* _What to work on_: Take the lines below from the one with "## Round 4: Asp13" through the one with "## Round 7: Ser38" and retype them exactly. Include nothing else, and no pictures.

* _Data listing_:
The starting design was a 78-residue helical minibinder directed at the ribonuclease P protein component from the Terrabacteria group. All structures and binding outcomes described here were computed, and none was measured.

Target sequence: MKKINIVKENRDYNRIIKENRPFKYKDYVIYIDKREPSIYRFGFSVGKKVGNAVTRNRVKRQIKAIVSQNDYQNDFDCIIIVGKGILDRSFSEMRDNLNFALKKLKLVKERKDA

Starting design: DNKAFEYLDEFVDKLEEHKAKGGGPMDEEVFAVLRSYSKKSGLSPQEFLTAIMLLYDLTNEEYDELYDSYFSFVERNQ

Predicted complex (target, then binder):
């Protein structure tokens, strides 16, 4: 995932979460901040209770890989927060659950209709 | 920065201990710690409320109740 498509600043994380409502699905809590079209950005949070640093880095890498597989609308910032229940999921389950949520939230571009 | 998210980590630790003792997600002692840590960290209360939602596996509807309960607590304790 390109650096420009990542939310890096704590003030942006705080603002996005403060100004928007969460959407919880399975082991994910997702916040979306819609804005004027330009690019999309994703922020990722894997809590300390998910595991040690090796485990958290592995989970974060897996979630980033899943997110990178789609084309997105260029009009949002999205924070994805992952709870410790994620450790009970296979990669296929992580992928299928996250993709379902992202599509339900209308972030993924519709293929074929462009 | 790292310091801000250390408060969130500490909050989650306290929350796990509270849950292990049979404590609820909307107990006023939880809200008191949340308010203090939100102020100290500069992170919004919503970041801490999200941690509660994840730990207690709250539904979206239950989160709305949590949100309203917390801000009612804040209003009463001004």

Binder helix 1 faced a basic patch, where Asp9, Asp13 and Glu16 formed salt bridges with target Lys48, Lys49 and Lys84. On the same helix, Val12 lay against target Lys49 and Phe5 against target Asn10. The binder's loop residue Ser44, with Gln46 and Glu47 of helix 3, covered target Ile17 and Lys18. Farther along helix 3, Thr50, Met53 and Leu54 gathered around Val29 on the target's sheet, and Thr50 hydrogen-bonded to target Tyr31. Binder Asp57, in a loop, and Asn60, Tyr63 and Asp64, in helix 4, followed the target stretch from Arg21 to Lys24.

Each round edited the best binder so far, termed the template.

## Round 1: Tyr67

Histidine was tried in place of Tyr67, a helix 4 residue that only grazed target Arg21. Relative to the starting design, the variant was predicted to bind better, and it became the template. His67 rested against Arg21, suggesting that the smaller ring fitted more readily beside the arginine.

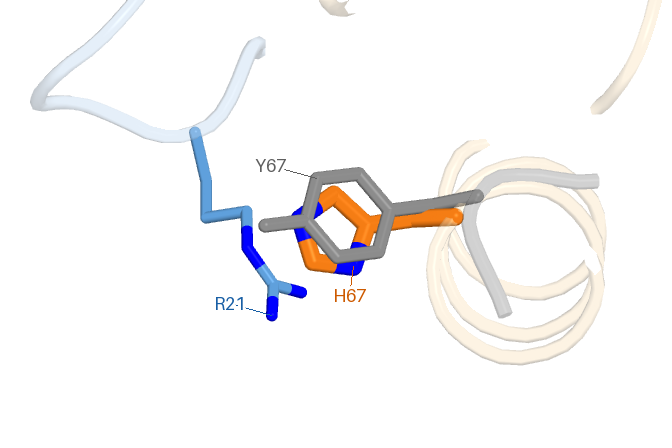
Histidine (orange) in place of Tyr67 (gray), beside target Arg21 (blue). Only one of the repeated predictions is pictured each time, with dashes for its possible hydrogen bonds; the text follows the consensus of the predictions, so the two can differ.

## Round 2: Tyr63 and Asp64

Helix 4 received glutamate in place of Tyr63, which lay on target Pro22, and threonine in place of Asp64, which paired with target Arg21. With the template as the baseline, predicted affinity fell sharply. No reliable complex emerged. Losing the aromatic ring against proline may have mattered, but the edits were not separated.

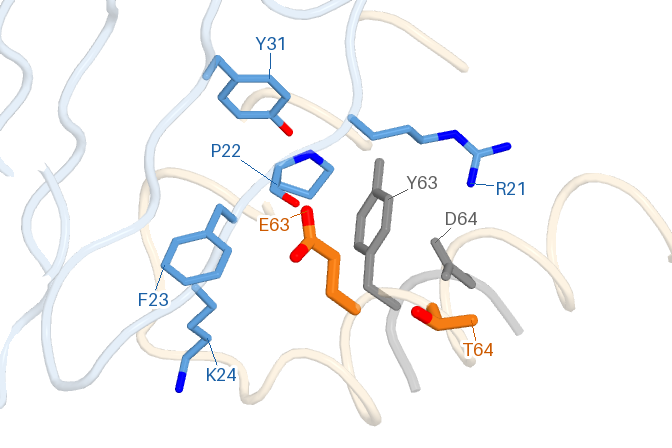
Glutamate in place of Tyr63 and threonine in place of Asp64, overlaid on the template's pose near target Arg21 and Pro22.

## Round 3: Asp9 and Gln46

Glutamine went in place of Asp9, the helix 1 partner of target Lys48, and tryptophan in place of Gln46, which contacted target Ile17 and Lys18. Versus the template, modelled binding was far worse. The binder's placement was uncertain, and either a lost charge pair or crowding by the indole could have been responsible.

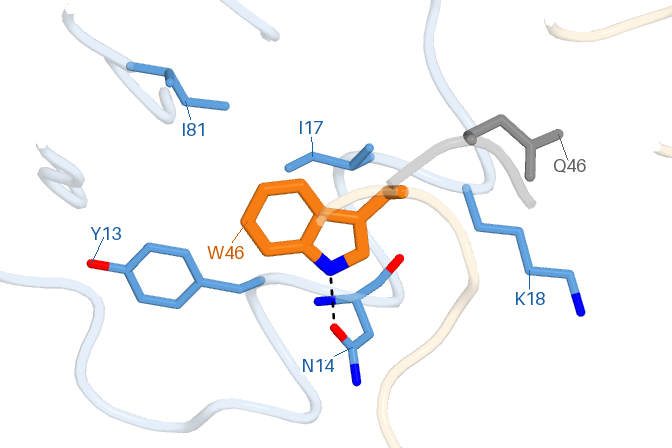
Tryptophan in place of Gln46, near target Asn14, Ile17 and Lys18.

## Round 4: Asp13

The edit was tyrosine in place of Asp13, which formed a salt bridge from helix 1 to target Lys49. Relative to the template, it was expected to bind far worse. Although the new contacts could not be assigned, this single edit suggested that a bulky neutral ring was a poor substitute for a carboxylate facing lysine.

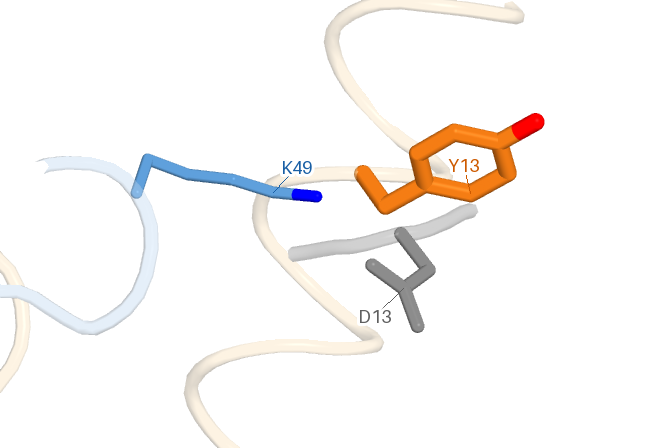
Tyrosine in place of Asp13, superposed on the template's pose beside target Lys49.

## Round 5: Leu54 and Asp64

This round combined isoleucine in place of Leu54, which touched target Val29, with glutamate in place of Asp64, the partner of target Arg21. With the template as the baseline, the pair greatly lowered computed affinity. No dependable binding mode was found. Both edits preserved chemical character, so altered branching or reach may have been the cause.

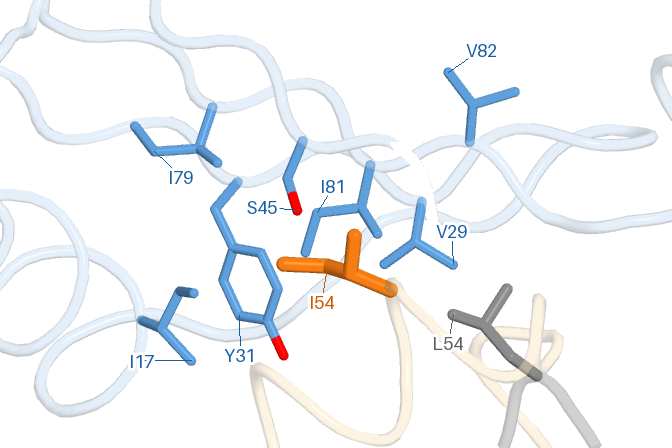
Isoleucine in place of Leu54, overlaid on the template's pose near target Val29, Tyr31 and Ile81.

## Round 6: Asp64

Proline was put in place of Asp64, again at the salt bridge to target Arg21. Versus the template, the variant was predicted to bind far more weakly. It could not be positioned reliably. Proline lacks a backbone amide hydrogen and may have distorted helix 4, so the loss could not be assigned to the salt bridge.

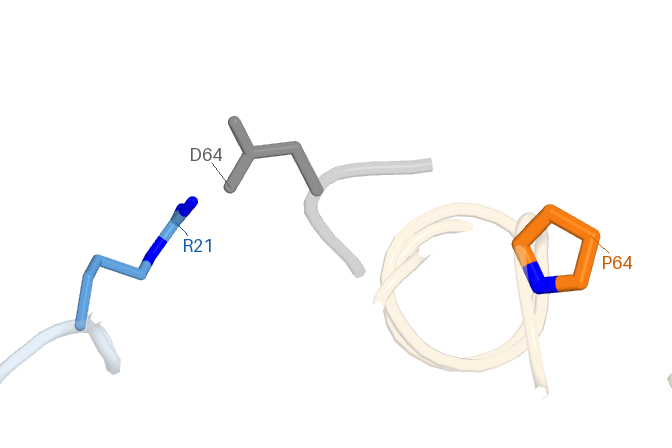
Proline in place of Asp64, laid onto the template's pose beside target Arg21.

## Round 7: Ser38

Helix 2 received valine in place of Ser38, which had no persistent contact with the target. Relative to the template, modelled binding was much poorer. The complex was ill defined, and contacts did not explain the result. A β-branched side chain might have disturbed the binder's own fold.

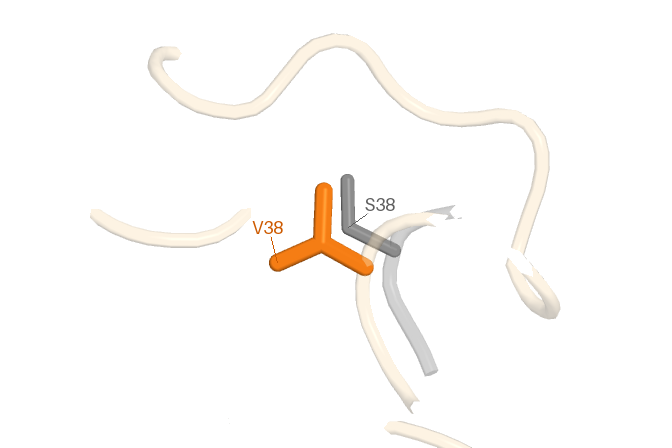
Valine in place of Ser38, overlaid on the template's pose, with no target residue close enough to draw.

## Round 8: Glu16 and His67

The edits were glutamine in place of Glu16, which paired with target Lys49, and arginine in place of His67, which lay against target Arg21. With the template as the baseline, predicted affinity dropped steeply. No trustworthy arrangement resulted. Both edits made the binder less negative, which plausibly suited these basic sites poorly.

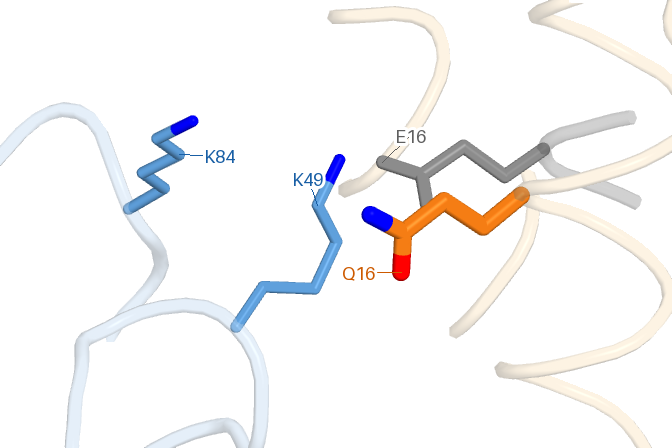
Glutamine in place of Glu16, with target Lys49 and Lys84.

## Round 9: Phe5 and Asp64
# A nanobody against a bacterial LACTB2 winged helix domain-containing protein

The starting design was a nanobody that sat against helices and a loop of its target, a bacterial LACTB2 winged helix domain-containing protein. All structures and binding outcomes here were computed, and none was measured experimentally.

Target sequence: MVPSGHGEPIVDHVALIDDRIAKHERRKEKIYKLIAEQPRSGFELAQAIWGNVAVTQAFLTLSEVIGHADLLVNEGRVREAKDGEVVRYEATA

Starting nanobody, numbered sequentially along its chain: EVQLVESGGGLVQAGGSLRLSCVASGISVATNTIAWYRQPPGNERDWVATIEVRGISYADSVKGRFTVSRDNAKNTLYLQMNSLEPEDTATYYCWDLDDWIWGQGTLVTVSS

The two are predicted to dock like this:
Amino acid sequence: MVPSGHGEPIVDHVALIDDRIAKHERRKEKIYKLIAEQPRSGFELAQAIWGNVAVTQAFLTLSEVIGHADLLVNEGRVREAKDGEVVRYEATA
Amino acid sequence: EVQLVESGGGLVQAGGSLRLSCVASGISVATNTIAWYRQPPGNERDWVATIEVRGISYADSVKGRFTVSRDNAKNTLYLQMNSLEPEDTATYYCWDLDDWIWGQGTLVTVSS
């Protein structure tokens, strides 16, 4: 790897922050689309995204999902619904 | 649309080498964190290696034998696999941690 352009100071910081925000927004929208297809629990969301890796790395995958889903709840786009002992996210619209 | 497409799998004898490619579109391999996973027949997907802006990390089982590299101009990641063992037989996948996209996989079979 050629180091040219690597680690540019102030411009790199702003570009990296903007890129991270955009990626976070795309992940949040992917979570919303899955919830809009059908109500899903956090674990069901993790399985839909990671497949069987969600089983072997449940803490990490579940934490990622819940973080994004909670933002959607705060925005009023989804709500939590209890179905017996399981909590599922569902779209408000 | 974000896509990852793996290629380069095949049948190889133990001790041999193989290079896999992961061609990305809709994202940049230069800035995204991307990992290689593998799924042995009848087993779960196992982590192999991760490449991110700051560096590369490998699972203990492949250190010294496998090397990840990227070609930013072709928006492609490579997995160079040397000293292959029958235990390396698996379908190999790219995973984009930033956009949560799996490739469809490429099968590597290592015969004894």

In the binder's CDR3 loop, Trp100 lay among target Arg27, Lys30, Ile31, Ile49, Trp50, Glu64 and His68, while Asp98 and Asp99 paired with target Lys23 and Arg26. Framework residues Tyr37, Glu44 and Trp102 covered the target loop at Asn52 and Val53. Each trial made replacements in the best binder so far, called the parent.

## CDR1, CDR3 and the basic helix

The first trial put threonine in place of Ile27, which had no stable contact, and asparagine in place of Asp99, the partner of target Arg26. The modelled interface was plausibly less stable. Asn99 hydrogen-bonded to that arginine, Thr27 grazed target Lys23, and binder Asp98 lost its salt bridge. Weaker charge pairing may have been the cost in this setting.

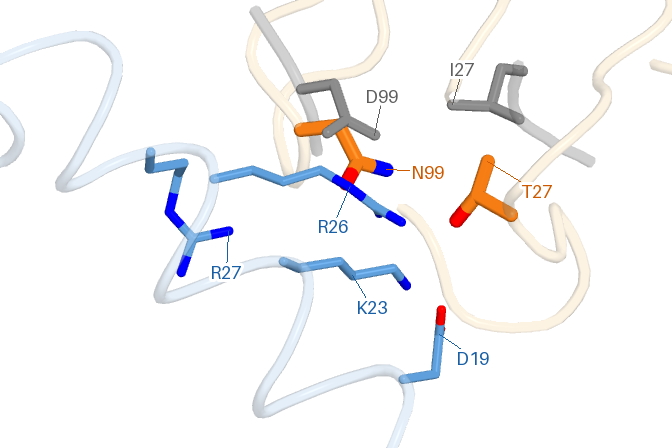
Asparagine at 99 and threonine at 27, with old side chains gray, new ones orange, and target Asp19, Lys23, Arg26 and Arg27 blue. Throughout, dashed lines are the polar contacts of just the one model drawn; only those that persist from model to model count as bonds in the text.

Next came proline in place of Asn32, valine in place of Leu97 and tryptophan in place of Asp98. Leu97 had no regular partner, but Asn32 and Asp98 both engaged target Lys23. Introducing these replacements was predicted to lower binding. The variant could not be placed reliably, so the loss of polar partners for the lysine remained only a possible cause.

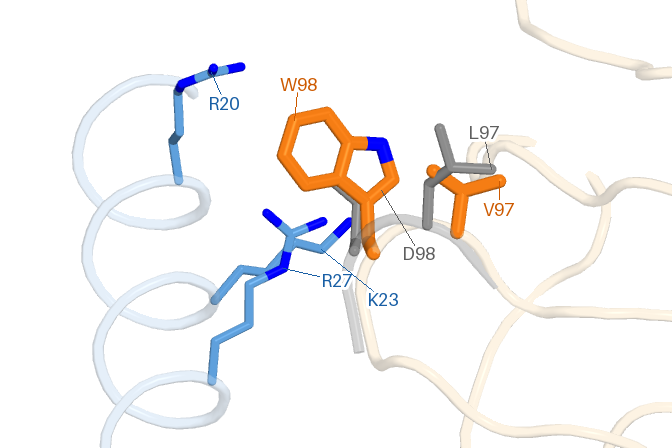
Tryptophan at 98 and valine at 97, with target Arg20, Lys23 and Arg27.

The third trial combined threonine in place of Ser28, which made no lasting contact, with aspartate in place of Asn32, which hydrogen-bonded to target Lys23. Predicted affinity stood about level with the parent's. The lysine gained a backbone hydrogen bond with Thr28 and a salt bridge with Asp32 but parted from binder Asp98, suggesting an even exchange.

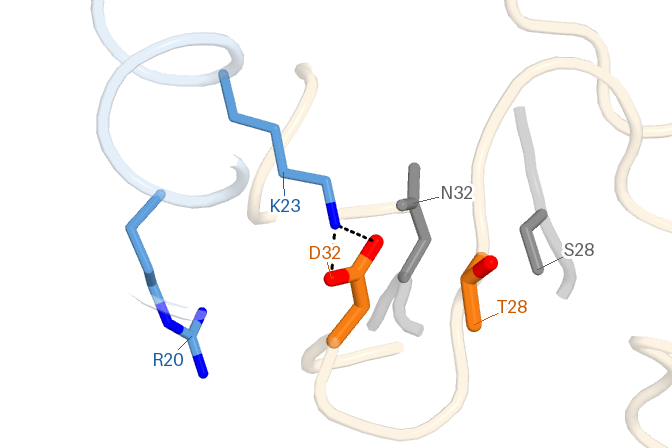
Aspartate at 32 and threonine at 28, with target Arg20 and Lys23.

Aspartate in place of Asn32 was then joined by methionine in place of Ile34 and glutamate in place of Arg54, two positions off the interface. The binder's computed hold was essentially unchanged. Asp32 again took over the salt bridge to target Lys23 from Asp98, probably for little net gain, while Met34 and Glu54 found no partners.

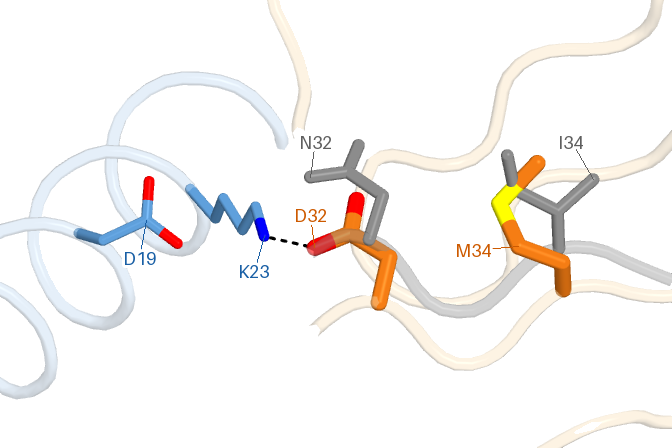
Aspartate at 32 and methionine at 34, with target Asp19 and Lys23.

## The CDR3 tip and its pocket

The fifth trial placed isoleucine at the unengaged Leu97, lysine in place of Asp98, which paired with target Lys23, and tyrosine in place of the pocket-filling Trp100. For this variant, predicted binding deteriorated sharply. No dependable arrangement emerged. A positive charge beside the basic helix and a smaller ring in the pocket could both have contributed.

* _Response to the task_:
## Round 4: Asp13

The edit was tyrosine in place of Asp13, which formed a salt bridge from helix 1 to target Lys49. Relative to the template, it was expected to bind far worse. Although the new contacts could not be assigned, this single edit suggested that a bulky neutral ring was a poor substitute for a carboxylate facing lysine.

Tyrosine in place of Asp13, superposed on the template's pose beside target Lys49.

## Round 5: Leu54 and Asp64

This round combined isoleucine in place of Leu54, which touched target Val29, with glutamate in place of Asp64, the partner of target Arg21. With the template as the baseline, the pair greatly lowered computed affinity. No dependable binding mode was found. Both edits preserved chemical character, so altered branching or reach may have been the cause.

Isoleucine in place of Leu54, overlaid on the template's pose near target Val29, Tyr31 and Ile81.

## Round 6: Asp64

Proline was put in place of Asp64, again at the salt bridge to target Arg21. Versus the template, the variant was predicted to bind far more weakly. It could not be positioned reliably. Proline lacks a backbone amide hydrogen and may have distorted helix 4, so the loss could not be assigned to the salt bridge.

Proline in place of Asp64, laid onto the template's pose beside target Arg21.

## Round 7: Ser38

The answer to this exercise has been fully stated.